When strangers think of our family, I’m pretty sure the word “athletic” never comes to mind. We’re weird introverted extroverted know-it-alls without filters who can’t run. (This is where my family members will take exception and declare they can absolutely run, thank you very much! And then I’ll have to be clear about what I mean: they can run but only if there’s a reward or a serial killer involved. I can’t run no matter the circumstances. I’m on everyone’s zombie apocalypse team so they can leave me behind to be devoured while they run.)
What I’m trying to say is no one in my family is going to end up a professional athlete. I don’t even think anyone in my family will get any type of college scholarship for athletics.
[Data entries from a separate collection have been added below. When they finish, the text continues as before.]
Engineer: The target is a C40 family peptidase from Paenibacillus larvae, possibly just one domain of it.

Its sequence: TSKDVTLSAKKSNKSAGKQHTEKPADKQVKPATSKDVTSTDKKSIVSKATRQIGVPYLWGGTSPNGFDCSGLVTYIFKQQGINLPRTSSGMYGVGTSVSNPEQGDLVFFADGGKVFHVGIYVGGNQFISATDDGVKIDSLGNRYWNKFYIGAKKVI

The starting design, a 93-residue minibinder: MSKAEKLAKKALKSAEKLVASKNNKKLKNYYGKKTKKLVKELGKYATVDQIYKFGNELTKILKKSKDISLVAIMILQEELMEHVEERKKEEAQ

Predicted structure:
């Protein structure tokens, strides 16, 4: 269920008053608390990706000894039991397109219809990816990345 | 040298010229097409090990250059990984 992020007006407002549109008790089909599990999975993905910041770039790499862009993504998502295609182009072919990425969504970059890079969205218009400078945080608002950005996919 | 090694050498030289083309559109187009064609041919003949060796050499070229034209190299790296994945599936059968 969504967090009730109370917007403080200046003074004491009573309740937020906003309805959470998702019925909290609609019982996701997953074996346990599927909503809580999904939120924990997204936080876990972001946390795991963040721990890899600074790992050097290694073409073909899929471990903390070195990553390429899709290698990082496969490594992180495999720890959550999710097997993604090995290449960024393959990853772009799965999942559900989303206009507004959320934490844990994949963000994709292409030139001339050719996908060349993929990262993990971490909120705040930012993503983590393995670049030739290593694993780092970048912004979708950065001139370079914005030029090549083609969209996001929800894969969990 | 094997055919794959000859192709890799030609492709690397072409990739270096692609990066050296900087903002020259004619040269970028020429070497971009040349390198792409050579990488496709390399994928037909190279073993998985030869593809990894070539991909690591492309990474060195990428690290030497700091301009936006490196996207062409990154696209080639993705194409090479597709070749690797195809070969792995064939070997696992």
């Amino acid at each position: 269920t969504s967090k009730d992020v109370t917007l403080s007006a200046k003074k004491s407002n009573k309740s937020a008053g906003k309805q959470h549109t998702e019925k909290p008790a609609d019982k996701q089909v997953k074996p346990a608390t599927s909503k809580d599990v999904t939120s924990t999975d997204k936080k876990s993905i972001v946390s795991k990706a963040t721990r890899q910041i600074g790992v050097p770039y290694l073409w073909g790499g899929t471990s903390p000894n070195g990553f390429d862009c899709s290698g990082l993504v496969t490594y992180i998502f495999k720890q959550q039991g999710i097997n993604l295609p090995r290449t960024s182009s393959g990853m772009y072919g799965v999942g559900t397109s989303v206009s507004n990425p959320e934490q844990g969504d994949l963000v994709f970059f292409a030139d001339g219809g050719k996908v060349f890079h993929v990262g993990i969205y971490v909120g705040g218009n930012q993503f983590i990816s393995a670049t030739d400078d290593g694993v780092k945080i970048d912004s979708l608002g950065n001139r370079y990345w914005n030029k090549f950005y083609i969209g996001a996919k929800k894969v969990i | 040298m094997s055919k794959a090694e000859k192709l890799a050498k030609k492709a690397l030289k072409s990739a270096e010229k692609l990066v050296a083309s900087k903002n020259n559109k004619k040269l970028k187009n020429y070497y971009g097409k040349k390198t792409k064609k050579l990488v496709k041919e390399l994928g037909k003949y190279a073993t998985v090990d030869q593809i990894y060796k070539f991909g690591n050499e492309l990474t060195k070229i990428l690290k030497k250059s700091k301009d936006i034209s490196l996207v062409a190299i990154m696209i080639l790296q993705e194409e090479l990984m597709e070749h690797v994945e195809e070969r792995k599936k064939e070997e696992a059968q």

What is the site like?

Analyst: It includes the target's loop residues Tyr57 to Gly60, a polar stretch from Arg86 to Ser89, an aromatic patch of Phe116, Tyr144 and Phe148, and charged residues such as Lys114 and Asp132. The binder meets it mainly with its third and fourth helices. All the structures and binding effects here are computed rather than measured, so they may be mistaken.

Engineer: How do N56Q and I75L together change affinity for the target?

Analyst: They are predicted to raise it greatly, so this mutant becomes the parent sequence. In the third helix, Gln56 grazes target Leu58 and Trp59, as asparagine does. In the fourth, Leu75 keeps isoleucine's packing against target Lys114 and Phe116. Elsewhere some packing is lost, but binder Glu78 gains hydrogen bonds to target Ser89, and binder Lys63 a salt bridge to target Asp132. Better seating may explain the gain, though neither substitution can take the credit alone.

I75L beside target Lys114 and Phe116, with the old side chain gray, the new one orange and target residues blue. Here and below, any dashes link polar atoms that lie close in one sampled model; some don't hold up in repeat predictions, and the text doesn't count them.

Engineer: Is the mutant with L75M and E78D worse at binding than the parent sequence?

Because of the kids lack of athletic genes, my inability to plan for the future, and the Hubs’ cheap bastardness (yes, that’s absolutely a word), our kids never played “professional sports.” I call them professional sports, because those elite teams don’t fuck around. There was a time where Gomer wanted to try out for a specialized sports team and the organizer laughed in my face and told me I needed to get on the try-outs list when he was born. I know families paying coaches monthly fees more than my mortgage payment. I know kids who get up at the ass-crack of dawn to practice.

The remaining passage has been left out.